Welche Lebenspraxis gerade von aufgeschlossenen Hirten unterschrieben wird, ist deutschen Katholiken spätestens angesichts der „Frankfurter Erklärung“ und der denkwürdigen Selbstverpflichtungen etlicher Bischöfe, eigenmächtig auf die Anwendung des kirchlichen Arbeitsrechtes zu verzichten, ansichtig geworden.

Auf zur Uraufführung der neuen Kirchengeschichte

Bei Marx – dem Alten – lese ich von der Euphorie „die Dinge umzuwälzen, noch nicht Dagewesenes zu schaffen.“ Und von den „Epochen revolutionärer Krise“, in denen „die Geister der Vergangenheit“ beschworen werden. Warum muss ich beim Lesen dabei an Marx – den Neuen – denken?

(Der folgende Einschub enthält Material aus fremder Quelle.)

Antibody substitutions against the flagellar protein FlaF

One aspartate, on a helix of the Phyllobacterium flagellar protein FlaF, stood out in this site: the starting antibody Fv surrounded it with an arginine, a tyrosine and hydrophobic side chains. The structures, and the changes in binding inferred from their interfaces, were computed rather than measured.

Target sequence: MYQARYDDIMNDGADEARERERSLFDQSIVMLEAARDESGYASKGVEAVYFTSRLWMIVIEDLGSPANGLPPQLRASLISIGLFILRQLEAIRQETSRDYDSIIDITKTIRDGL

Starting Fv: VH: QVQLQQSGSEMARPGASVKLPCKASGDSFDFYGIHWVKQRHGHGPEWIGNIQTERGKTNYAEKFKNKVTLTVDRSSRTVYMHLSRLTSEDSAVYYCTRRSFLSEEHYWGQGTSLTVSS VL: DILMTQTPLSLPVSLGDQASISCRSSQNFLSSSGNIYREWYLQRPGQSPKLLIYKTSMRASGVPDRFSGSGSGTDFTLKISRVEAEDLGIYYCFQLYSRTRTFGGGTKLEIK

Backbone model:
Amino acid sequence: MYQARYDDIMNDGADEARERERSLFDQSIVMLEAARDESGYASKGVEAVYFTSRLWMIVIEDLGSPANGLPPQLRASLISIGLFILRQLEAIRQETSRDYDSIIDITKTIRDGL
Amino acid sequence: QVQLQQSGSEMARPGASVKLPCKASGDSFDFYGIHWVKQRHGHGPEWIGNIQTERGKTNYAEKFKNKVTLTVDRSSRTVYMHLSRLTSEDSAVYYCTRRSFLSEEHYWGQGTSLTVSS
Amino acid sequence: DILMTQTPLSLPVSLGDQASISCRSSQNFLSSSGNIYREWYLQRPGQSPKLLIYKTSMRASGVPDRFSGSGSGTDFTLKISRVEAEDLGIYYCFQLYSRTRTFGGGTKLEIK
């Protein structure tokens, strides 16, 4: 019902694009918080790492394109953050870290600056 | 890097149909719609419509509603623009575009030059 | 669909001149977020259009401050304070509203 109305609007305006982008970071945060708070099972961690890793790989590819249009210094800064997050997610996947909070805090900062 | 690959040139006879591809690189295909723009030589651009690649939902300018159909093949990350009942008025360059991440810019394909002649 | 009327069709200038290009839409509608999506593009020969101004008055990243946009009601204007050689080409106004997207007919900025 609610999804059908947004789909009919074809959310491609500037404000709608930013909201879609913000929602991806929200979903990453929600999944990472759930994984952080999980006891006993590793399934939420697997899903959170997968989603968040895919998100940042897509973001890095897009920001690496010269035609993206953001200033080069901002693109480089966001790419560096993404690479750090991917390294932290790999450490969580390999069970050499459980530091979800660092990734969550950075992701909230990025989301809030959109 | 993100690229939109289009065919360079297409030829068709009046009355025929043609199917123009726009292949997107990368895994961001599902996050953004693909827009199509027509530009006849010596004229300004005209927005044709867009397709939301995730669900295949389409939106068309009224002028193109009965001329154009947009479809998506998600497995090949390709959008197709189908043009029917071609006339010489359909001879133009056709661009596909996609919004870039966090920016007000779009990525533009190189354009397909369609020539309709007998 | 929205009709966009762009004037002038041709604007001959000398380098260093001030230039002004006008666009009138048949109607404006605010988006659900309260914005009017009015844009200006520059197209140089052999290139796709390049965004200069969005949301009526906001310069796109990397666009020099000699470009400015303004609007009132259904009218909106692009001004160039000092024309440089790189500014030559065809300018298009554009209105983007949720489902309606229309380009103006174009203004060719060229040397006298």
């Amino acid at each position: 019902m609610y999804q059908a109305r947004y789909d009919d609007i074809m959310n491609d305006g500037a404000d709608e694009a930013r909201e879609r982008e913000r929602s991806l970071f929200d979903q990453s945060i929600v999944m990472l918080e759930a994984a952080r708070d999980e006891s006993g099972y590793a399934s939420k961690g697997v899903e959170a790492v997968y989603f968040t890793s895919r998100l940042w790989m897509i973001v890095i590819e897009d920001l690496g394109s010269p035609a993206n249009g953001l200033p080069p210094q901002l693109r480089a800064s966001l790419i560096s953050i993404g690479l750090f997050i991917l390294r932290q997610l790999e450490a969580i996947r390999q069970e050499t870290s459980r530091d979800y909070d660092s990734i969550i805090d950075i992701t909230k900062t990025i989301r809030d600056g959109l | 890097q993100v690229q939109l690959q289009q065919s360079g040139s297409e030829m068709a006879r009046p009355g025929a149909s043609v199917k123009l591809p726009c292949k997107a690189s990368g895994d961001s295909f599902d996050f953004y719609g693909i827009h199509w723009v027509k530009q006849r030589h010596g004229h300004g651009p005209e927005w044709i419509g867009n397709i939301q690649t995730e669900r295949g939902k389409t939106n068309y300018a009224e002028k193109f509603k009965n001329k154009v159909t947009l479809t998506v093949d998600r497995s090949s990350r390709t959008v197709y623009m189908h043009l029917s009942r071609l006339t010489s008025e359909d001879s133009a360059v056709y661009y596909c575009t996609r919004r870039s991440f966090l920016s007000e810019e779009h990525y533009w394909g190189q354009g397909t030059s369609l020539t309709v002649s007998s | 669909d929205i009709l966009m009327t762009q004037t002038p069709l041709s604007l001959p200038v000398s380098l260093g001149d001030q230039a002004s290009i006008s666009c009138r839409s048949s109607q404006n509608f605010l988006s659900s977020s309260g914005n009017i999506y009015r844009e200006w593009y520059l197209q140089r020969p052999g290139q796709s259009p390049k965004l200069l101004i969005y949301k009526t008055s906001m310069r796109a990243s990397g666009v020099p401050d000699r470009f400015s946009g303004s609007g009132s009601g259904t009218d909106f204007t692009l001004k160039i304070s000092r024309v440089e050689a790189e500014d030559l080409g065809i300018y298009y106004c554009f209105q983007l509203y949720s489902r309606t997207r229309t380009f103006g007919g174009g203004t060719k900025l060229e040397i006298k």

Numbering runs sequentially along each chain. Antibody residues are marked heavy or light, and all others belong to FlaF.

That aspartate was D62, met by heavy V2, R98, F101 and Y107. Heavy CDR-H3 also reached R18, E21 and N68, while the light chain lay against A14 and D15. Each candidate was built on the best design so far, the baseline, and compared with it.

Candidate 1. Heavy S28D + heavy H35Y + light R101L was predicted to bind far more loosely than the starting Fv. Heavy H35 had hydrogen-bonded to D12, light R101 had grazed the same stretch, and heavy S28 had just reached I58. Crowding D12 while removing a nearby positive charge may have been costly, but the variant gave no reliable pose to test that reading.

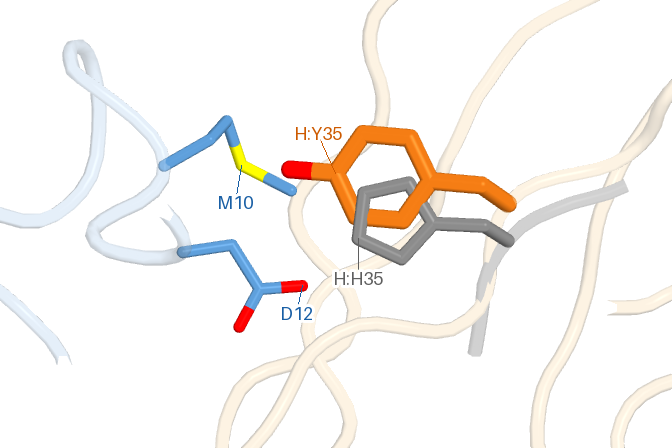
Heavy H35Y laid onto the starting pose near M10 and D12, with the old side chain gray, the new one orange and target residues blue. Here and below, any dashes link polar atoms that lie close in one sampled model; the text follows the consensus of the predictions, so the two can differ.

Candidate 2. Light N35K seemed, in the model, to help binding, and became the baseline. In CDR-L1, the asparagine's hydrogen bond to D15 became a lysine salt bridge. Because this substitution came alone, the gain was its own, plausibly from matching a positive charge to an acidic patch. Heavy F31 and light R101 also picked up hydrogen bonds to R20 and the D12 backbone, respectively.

Jene, die den Umbau betreiben, führen sie laut Karl Marx „zu ihrem Dienste herauf, entlehnen ihnen Namen, Schlachtparole, Kostüm, um in dieser altehrwürdigen Verkleidung und mit dieser erborgten Sprache die neue …“ – nun, bei Karl heißt es – „Weltgeschichtsszene aufzuführen“.

Reinhard möchte auch Geschichte schreiben, freilich nicht Welt- sondern Kirchengeschichte. In anderthalb Jahren Synodaler Weg ist allen, die sich dabei mit Argumenten auch nur in die Nähe der Heilsereignisse wagten, deutlich geworden: „Die Gewalt ist der Geburtshelfer jeder alten Gesellschaft, die mit einer neuen schwanger geht.“ Wo revolutionär gehobelt wird, fallen eben auch in der Kirchengeschichte Späne.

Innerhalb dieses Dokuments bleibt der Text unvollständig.